» Source material:
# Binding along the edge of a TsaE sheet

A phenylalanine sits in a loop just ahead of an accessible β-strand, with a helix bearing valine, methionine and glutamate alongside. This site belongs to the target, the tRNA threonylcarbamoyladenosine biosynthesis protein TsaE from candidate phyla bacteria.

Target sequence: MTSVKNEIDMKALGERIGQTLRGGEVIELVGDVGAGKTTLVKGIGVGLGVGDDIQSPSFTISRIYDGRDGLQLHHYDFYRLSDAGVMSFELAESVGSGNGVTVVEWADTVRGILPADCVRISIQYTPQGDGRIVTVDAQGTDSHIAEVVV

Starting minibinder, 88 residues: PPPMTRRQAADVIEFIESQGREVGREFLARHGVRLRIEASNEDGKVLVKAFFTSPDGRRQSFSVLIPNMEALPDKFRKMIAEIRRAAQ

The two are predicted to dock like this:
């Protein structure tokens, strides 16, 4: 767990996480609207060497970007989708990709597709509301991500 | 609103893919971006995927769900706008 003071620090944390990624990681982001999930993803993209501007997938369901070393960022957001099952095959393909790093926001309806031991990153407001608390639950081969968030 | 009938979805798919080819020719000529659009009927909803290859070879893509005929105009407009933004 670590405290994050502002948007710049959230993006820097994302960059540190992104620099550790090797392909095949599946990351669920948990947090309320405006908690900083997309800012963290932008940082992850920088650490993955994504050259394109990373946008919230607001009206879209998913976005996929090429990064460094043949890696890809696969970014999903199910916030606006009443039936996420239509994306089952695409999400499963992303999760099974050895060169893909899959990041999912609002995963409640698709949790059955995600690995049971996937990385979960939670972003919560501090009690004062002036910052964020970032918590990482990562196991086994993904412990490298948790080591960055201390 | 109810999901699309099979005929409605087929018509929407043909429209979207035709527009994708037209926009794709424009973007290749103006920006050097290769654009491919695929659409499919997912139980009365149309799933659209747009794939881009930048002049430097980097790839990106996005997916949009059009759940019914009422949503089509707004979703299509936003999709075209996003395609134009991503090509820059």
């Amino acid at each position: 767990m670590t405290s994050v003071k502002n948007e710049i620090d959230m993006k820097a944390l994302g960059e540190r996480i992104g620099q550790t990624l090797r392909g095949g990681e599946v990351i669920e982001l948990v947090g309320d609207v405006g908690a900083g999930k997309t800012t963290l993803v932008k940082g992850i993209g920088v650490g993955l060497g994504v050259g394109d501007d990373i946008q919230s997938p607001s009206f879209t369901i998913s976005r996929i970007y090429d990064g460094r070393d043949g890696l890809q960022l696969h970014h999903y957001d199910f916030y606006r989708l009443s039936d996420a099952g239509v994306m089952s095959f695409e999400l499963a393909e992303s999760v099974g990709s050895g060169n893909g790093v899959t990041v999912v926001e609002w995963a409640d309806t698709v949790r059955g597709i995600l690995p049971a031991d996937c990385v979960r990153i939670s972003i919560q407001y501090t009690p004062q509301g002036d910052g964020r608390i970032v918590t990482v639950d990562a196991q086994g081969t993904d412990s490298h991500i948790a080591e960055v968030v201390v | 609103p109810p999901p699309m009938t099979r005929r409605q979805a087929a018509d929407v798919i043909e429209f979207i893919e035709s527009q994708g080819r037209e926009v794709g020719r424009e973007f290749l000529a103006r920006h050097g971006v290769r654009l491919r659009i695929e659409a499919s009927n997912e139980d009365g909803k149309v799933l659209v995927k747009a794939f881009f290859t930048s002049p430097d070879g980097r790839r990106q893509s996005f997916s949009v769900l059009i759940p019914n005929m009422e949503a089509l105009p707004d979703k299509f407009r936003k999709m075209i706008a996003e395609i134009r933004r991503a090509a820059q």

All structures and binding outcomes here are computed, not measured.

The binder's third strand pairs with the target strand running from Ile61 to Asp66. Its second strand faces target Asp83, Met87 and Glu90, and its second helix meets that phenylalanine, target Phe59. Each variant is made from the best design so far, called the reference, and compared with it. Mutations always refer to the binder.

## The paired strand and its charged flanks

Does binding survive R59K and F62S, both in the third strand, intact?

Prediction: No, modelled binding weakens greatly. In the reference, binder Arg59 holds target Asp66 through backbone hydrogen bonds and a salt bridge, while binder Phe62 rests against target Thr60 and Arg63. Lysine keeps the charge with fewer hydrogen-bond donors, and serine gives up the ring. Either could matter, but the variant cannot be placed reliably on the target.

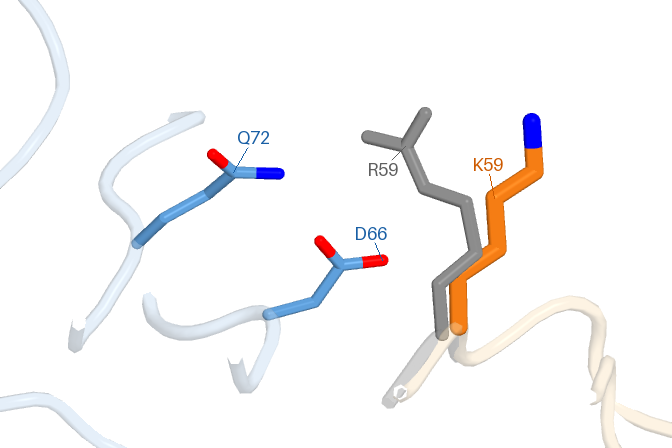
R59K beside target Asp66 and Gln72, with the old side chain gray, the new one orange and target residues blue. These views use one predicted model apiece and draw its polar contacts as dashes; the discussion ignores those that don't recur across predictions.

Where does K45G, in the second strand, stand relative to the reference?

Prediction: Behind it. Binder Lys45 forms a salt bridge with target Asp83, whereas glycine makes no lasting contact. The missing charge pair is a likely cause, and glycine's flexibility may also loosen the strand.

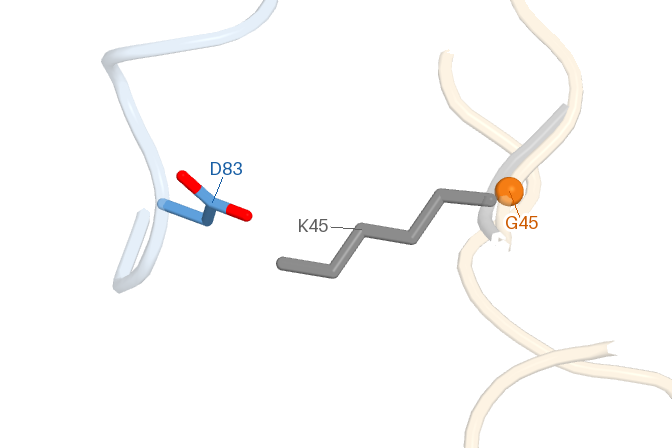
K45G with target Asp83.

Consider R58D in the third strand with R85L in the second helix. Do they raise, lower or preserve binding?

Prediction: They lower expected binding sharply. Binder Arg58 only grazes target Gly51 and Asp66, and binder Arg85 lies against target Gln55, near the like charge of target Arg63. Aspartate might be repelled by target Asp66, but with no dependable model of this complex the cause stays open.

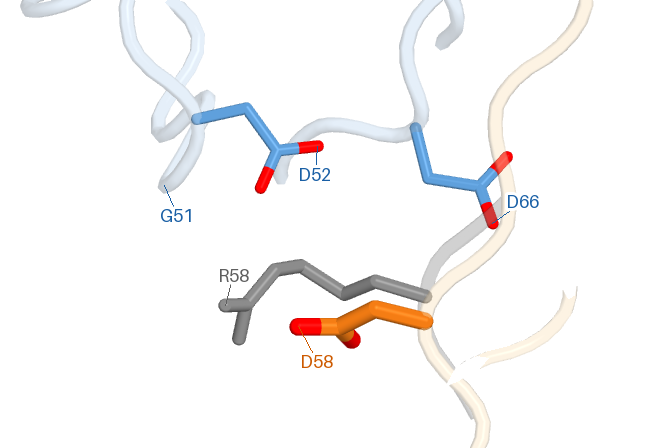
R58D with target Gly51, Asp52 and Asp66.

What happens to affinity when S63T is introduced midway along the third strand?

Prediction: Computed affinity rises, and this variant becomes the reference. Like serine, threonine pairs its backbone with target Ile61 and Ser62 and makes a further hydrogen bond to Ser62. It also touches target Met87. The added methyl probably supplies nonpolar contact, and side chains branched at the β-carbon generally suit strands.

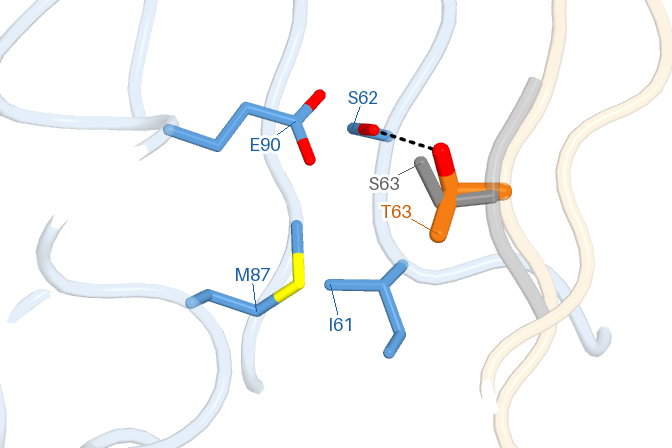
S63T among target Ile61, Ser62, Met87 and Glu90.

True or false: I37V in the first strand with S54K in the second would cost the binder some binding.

---

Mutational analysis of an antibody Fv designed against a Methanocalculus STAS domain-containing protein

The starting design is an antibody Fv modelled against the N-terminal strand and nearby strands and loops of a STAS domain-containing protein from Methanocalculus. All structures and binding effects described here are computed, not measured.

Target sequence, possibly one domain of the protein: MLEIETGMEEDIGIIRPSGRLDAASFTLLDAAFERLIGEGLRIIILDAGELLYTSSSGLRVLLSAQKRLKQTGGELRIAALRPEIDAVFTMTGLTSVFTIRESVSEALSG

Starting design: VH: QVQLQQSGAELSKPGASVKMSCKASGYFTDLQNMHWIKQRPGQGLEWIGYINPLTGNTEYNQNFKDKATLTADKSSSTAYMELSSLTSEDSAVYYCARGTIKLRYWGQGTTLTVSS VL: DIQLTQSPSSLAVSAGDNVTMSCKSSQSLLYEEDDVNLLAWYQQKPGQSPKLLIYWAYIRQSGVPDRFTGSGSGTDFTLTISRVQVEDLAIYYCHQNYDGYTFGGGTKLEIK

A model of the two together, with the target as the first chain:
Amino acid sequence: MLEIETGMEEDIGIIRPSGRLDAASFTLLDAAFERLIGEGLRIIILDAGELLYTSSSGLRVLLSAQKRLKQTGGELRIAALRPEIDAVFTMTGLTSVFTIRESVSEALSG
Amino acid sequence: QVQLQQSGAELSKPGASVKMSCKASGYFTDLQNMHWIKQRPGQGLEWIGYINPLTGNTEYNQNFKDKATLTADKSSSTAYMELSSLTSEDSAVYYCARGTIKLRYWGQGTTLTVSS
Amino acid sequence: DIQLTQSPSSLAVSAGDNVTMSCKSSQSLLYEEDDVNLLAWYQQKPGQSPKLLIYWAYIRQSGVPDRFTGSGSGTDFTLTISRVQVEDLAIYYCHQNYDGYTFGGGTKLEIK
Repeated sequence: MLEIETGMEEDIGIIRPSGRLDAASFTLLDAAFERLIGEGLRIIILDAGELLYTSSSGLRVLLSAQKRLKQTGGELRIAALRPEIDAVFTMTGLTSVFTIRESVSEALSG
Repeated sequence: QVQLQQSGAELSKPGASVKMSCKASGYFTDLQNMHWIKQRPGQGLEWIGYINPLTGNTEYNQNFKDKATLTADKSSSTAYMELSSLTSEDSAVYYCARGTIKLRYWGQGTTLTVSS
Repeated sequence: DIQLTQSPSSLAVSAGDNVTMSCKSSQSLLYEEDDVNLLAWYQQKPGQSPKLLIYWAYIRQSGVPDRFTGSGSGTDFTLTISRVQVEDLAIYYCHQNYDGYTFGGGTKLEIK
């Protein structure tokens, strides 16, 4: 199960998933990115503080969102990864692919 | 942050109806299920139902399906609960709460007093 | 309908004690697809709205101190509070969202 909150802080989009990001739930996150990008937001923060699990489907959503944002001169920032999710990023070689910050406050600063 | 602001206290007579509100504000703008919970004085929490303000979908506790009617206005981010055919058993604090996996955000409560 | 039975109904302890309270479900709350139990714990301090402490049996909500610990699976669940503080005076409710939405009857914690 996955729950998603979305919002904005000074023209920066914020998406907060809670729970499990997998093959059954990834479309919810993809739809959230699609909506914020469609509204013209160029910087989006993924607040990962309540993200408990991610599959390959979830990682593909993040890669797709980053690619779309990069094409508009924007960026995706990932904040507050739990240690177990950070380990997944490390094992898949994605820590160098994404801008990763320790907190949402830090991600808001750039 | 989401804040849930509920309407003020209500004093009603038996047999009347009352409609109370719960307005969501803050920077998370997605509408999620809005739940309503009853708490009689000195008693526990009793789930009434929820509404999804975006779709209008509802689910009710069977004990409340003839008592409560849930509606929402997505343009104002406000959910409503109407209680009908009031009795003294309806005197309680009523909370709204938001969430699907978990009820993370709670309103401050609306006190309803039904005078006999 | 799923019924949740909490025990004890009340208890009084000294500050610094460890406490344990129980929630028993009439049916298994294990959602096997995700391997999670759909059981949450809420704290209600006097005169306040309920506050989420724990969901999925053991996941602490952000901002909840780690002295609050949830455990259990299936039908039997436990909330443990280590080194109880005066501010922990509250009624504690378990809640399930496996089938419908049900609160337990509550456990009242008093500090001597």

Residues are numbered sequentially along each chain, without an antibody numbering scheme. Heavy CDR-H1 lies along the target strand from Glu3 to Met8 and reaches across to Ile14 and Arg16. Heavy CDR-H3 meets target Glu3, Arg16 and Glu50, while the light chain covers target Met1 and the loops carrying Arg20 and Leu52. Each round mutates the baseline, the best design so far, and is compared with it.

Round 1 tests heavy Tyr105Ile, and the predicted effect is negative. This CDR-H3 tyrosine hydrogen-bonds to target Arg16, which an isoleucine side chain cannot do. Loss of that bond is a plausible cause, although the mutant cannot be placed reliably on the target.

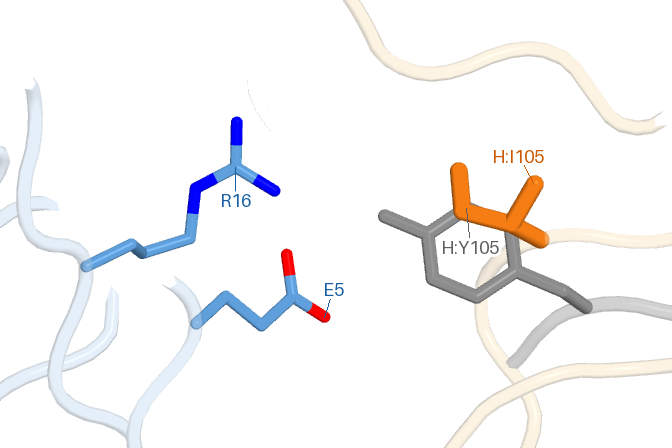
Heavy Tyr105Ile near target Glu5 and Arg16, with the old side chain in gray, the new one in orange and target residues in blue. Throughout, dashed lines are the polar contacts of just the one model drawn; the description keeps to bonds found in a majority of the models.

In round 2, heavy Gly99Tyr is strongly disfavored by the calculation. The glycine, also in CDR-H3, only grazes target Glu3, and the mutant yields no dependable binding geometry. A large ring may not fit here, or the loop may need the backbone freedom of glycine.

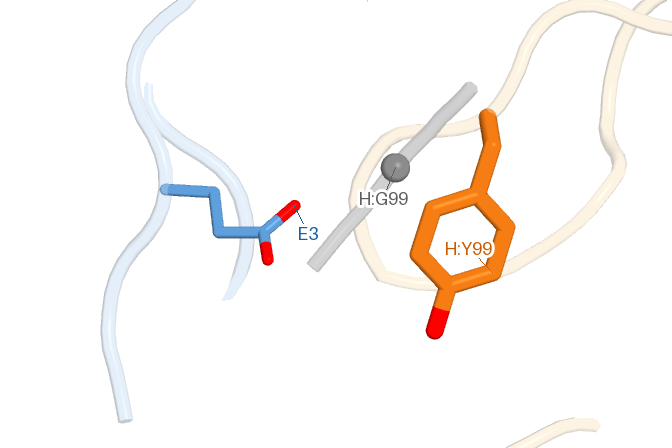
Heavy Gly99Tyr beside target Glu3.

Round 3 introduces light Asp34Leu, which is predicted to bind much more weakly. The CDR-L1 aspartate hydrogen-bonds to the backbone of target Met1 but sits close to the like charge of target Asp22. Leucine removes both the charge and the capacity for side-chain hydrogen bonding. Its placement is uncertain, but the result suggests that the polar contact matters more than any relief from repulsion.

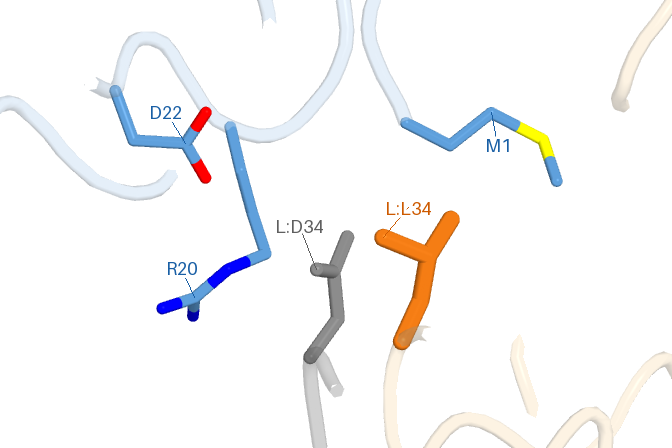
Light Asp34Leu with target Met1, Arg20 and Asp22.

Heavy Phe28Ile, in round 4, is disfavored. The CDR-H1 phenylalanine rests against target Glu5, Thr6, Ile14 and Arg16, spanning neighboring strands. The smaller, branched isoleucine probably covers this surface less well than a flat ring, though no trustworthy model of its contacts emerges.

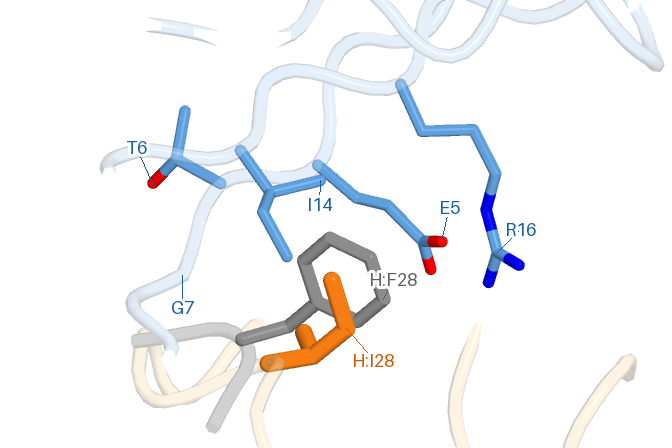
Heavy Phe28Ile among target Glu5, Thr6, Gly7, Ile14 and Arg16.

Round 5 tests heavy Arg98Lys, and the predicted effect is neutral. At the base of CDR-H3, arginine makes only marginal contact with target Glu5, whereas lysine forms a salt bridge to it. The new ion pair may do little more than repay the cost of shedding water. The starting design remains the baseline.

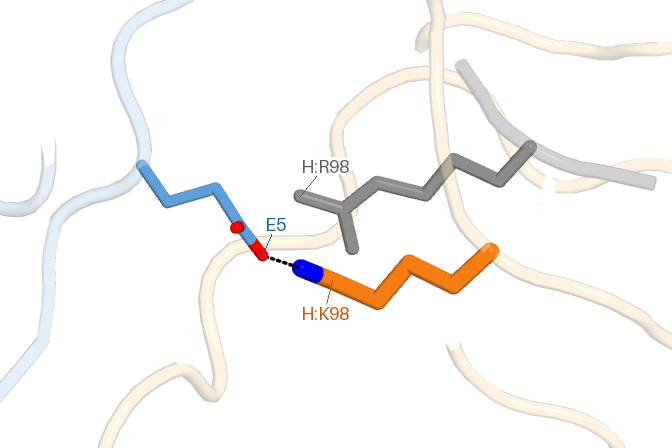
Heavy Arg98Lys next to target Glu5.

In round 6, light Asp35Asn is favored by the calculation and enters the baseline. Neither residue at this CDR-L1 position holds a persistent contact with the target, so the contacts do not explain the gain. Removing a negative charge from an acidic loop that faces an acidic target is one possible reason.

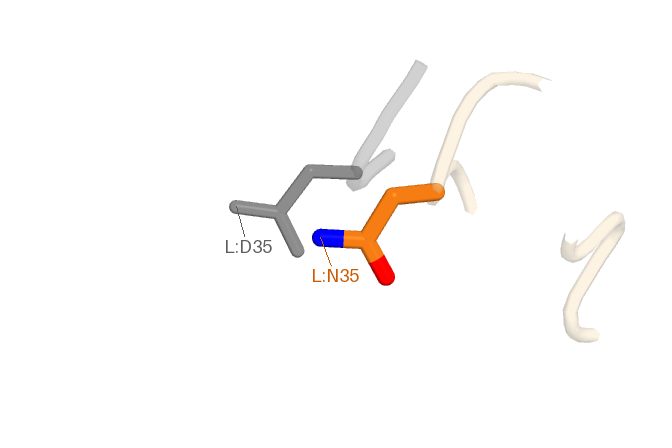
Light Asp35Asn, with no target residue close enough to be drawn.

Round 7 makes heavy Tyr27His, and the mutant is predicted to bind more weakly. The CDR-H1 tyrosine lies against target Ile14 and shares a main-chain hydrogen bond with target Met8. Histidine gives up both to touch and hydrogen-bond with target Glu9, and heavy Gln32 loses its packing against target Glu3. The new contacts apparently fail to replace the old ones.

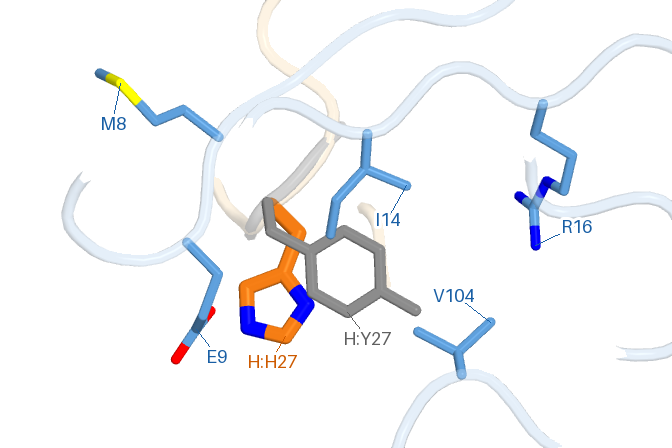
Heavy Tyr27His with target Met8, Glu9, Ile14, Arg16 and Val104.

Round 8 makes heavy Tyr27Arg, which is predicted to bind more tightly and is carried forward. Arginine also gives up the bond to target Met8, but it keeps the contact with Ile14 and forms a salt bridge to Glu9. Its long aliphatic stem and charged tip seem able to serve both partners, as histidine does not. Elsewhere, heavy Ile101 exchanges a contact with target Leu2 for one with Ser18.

» Directions for this task: Only lines with the word "first" count here; copy every one from the records.

» Reply:
True or false: I37V in the first strand with S54K in the second would cost the binder some binding.
A model of the two together, with the target as the first chain:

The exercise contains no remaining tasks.